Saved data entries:
###

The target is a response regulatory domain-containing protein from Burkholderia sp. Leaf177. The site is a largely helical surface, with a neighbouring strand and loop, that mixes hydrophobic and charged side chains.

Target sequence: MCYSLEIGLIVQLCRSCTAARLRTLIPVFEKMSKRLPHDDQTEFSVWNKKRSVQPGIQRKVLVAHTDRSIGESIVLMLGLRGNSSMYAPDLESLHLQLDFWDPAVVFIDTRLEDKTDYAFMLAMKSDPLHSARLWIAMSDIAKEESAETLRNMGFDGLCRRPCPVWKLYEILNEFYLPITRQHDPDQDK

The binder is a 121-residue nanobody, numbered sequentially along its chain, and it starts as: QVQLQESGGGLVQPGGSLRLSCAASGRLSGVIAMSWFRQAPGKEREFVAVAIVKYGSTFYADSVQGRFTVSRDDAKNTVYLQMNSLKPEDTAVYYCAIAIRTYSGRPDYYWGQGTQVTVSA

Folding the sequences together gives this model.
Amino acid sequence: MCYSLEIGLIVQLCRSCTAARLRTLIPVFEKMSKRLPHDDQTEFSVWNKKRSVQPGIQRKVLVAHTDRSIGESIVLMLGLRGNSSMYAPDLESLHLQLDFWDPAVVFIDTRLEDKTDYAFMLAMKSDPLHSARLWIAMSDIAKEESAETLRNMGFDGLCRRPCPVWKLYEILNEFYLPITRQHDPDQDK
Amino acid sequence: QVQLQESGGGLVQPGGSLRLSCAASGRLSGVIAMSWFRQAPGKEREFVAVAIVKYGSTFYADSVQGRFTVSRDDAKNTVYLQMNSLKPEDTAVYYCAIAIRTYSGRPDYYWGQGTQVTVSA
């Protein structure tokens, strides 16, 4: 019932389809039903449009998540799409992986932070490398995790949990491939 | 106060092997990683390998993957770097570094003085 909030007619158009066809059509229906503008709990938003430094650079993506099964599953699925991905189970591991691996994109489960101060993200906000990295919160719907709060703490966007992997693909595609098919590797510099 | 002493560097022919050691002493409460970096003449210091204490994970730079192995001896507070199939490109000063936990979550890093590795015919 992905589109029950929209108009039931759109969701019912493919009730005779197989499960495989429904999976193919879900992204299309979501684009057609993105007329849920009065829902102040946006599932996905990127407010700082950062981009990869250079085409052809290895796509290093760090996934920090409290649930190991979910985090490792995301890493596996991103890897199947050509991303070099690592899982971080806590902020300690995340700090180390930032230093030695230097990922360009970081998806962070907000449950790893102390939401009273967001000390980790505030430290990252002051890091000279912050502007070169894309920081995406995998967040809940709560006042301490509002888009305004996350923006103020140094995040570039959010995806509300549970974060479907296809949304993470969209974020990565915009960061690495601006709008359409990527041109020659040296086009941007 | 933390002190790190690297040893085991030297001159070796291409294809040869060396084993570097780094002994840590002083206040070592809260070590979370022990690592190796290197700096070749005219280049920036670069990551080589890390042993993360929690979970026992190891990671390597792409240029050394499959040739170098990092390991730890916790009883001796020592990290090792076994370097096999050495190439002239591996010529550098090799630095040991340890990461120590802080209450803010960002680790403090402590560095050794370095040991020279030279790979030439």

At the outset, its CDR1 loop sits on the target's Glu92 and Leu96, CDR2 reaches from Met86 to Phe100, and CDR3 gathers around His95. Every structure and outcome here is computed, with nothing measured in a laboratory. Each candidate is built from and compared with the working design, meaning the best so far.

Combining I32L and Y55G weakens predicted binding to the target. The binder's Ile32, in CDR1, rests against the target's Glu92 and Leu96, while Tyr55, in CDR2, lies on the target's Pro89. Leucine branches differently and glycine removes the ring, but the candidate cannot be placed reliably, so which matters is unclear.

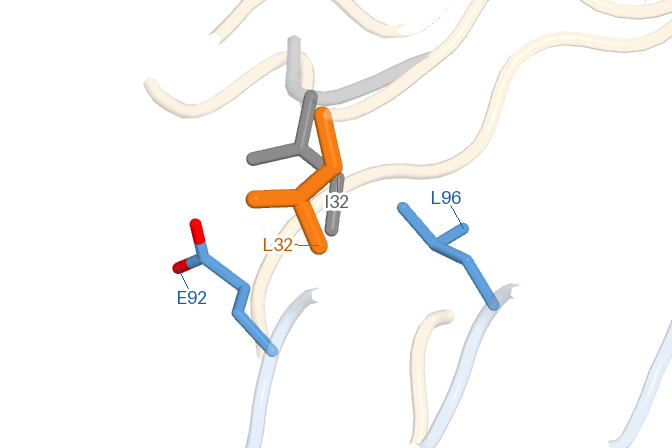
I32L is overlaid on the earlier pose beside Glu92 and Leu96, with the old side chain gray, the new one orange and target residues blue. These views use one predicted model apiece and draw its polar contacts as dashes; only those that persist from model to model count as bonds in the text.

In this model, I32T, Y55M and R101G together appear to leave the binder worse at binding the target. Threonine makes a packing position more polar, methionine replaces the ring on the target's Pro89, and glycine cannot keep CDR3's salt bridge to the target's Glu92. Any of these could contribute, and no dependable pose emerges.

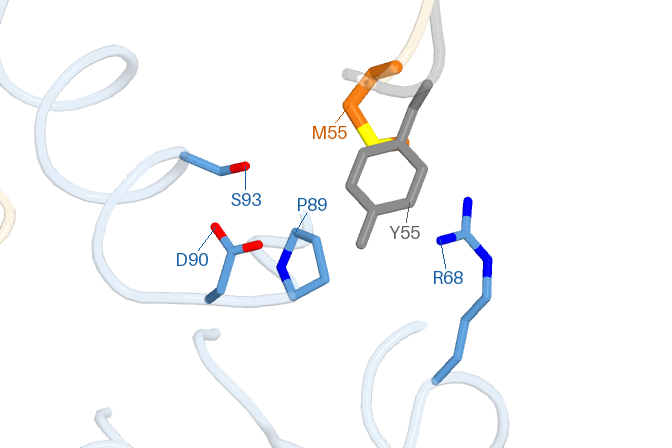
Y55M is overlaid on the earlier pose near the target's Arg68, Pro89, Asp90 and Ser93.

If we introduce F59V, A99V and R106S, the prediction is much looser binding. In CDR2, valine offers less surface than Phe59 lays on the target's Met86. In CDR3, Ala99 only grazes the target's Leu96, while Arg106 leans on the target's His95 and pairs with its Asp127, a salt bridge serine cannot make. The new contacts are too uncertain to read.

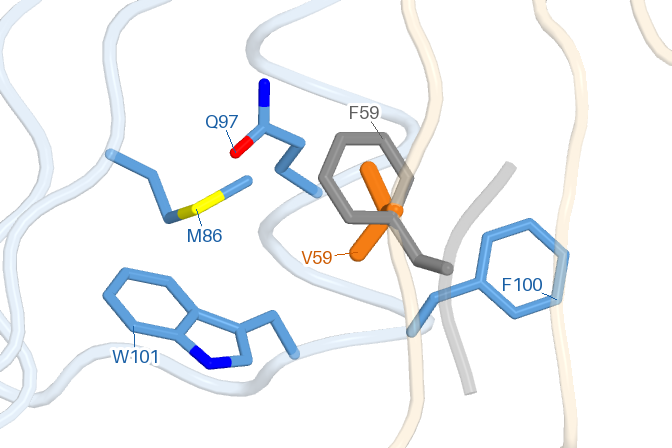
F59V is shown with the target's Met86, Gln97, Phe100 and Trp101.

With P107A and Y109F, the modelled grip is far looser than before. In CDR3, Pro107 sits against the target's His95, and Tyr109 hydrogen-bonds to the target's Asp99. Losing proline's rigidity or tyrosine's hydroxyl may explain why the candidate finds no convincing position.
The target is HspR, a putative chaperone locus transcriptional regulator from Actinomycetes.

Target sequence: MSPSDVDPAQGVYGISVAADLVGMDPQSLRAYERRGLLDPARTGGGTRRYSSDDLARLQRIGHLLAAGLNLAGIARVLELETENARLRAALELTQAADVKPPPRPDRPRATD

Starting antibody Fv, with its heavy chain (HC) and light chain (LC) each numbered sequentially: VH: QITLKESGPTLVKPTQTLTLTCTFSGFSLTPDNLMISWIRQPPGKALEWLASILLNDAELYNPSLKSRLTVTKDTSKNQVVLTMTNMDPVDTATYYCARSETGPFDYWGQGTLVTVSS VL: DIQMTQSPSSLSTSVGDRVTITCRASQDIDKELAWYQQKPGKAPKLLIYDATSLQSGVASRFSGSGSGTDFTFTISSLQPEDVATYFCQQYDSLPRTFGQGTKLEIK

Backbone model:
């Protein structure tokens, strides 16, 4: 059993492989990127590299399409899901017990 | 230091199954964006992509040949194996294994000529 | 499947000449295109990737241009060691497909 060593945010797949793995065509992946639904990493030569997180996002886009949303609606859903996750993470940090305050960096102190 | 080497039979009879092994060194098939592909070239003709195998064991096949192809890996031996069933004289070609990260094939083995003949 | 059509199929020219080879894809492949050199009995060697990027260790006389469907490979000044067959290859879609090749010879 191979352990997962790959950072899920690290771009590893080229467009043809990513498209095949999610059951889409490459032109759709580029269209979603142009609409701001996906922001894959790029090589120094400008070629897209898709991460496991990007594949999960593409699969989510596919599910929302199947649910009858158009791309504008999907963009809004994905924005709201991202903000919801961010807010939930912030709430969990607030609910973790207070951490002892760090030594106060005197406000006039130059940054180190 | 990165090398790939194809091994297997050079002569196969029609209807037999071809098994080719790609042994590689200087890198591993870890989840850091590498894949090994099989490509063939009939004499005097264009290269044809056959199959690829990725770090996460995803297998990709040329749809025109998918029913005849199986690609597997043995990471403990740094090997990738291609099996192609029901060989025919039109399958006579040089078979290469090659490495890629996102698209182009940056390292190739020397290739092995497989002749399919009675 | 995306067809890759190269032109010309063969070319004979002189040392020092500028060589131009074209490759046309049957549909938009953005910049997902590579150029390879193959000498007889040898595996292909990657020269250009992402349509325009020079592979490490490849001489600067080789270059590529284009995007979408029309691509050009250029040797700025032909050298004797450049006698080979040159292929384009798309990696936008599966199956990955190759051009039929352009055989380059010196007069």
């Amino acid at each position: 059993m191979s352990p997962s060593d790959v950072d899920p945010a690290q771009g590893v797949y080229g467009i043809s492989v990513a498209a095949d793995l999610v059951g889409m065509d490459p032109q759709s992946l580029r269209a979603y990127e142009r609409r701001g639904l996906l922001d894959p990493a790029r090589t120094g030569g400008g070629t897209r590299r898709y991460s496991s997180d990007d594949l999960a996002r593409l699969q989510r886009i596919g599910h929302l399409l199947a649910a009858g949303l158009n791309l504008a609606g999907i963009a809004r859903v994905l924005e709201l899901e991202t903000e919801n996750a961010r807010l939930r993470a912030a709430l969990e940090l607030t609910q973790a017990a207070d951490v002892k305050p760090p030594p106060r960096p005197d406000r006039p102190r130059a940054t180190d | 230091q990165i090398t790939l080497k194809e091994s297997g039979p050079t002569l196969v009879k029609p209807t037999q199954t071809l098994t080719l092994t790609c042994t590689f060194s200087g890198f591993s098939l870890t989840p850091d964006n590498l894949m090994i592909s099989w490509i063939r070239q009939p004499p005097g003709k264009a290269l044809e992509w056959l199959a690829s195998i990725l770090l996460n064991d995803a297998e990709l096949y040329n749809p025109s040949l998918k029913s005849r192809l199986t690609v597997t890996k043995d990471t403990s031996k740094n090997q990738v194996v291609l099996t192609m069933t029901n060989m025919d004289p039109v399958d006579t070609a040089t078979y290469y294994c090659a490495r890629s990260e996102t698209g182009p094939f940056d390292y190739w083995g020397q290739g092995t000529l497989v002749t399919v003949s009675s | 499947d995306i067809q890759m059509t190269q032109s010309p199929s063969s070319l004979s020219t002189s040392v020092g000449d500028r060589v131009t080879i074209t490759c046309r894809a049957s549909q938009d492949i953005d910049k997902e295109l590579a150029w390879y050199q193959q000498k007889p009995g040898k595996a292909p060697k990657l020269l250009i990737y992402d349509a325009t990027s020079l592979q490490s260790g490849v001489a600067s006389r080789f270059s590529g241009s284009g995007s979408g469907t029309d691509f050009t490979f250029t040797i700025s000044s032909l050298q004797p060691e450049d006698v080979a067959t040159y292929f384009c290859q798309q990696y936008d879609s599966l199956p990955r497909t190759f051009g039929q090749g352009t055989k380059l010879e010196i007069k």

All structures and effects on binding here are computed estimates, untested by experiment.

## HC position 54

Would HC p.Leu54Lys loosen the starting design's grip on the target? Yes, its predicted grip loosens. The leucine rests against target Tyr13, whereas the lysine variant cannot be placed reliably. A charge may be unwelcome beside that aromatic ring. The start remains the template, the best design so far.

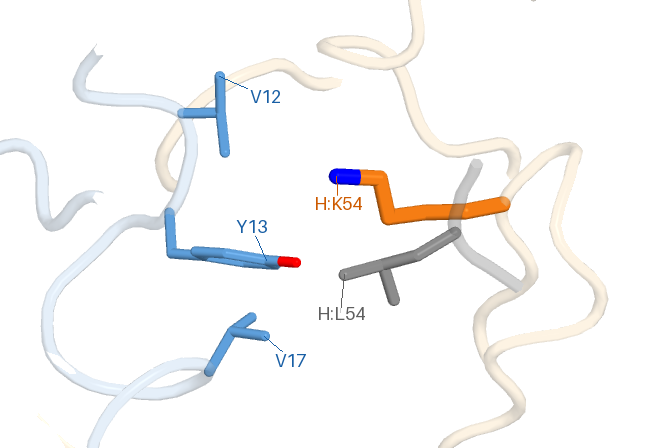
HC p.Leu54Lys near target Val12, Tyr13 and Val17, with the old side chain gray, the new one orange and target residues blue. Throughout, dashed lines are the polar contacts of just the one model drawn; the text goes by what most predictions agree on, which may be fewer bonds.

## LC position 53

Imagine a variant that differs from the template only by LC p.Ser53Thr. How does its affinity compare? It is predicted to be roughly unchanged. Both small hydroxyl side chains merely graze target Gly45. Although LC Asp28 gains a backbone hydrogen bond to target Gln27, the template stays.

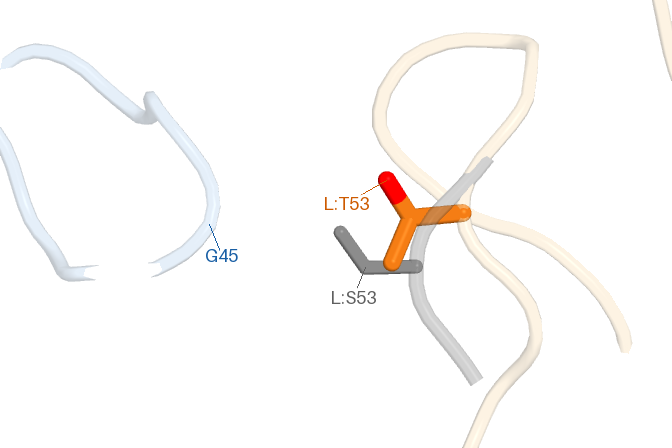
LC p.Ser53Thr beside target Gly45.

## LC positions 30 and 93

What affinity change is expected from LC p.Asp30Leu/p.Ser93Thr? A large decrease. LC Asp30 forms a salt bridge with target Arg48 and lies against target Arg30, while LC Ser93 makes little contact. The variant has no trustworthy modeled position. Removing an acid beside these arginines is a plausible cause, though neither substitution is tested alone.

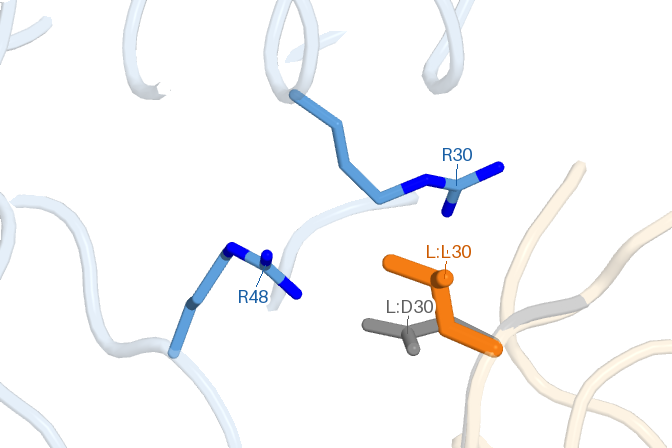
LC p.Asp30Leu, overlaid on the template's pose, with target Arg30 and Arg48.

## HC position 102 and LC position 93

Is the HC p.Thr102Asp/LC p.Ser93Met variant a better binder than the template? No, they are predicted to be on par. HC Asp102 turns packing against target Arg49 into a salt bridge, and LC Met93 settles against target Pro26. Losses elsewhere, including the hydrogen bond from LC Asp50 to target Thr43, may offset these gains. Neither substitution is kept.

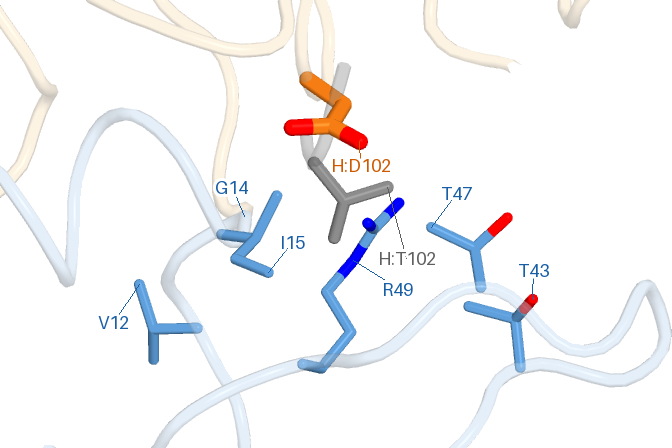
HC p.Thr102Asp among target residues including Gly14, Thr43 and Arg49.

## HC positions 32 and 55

###

#### EXERCISE:
Work through the records line by line and tally those holding "bridge". Reply with the number alone.

#### ANSWER TO THIS TASK:
4